I'm gaining here. I'm working my ass off but I must be eating more to compensate and gaining. I was already up to from my lowest ever. Then two weeks ago it was +2. Last week it was +1. Then week (since Friday) its another +3. Lovely, just freaking lovely. That puts me at 166.5 from 160. Lowest 158. I'm sooo happy right now.
I'm going to have to journal and see what the frig I'm doing.

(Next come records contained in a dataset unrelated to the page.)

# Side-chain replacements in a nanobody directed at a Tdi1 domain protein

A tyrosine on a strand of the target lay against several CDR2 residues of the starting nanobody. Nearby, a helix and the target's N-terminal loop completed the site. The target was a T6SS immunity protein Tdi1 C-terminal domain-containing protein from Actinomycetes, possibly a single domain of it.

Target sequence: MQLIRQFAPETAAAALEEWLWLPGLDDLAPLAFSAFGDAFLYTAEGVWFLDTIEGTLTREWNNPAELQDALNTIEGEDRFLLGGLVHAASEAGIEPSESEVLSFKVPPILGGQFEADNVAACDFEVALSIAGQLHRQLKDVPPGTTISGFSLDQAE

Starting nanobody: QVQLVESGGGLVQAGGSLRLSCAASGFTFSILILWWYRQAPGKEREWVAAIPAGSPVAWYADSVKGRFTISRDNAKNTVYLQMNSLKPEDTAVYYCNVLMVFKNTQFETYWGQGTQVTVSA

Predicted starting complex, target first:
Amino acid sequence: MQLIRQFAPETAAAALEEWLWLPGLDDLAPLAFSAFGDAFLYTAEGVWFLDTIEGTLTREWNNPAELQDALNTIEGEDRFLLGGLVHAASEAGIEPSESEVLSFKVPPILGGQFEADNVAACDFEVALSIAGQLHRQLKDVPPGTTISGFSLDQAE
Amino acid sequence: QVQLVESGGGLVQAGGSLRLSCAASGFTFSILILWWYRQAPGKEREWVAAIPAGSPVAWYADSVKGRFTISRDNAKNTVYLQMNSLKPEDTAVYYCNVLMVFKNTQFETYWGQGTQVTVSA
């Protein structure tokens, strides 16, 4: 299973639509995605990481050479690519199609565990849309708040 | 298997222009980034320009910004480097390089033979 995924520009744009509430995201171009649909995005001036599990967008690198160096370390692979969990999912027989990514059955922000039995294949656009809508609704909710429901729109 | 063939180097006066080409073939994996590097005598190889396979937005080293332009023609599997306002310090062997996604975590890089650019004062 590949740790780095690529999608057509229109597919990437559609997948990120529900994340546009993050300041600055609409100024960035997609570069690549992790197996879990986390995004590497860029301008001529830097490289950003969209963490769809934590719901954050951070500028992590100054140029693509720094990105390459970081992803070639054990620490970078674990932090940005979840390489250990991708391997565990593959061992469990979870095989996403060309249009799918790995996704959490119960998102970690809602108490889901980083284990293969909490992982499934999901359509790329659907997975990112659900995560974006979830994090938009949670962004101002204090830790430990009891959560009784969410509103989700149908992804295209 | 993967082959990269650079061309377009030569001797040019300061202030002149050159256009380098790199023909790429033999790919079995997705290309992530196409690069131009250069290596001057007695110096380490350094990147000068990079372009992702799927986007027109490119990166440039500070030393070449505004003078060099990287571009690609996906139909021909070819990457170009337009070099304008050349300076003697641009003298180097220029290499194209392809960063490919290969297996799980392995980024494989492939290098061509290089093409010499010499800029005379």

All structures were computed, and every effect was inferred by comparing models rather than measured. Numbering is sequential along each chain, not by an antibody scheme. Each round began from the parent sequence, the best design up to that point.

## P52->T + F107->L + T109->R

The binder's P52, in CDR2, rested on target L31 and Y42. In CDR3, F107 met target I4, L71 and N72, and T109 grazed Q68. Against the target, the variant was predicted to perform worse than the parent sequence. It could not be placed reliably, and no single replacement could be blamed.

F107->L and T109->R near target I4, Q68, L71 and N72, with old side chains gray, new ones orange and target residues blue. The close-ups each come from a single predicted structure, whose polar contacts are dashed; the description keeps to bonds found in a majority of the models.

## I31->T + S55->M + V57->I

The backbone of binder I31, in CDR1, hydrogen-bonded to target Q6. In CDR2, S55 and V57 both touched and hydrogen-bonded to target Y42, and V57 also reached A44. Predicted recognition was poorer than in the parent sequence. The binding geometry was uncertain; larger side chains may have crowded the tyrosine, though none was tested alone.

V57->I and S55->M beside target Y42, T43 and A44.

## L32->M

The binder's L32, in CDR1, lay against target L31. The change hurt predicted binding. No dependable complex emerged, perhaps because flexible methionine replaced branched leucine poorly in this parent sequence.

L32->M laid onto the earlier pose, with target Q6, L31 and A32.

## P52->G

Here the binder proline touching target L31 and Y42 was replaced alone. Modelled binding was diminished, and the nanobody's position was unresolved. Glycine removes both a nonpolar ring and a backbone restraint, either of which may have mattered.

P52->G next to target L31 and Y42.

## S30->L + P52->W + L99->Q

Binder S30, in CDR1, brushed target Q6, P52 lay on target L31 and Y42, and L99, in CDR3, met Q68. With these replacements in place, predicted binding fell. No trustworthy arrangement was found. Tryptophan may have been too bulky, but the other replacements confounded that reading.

We can get back on track! We can.
Kathy
Well I am around 137 to 140 lbs. My goal was 120 lbs. Lately I've been on the high end 139 lbs. I am happy w/my body don't get me wrong I'm thrilled that I am the weight I am and I'm happy. I can deal w/the skin and looking older as far as my body goes. Bc I wanna have a kid one day so why lift and tuck when it will just be ruined lol! After being a mom I maybe won't care. I am still in here trying to get into the nursing program. I apply for the next fall before Fed 1st. I didn't get into the LPN program so I'm guessing that is not for me! I am going part time and working part time. My boss got me help at work so I won't have to stress as much. So I will be applying for the RN program. Pray I get in bc if I don't I have no choice but to change my major. I was thinking education but I really wanna be a nurse. So I am gonna have to work my butt off. This is the year to determine if I will make it to nursing or have to go to education. I will know by May if I am in the RN program for next fall. I did get down to 131.5 lbs but that didn't last long lol! If I worked out I'd probably be less than I am. I'm a size 4/6 and don't want to get to a size two. Thats in womens I can never wear juniors bc I'm too short! 5'1! LOL! I've been eating tons of carbs trying not to lose anymore so my goal changed at 120 lbs gosh I could be a 0! And don't wanna lol! 130 at the lowest and 140 at the highest. I may start eating better when school starts back kinda have to. Just took a break for the summer lol! I am just scared I will get too thin, but I am happy where I am and have finally gotten over my skin issue. Me and my skin made peace! LOL! Its been a while since I posted too. When school starts back it may be less but I will try to keep everyone updated. I wanna try to put 20 hrs a week into studying yep thats w/me being part time taking 7 hrs. One is Zoology (anatomy and physiology) then there is a english history or something like that. Well thats all for now. Hope everyone else is doing amazing. Oh yea I wanted to add w/David's new job and new insurance I can no longer go to my doc or get medicine or blood work done. I will have to pay outta pocket. I can pay the b-12 shots outta pocket the take priolsec OTC and the flintstone vitamins and calcium isn't perscriptions. So I can get around that. Just no more visits to the doc Can't help it tho we won't have the money especially w/me going to college and its only part time! Thanks for listening to me. LOL! Just an update.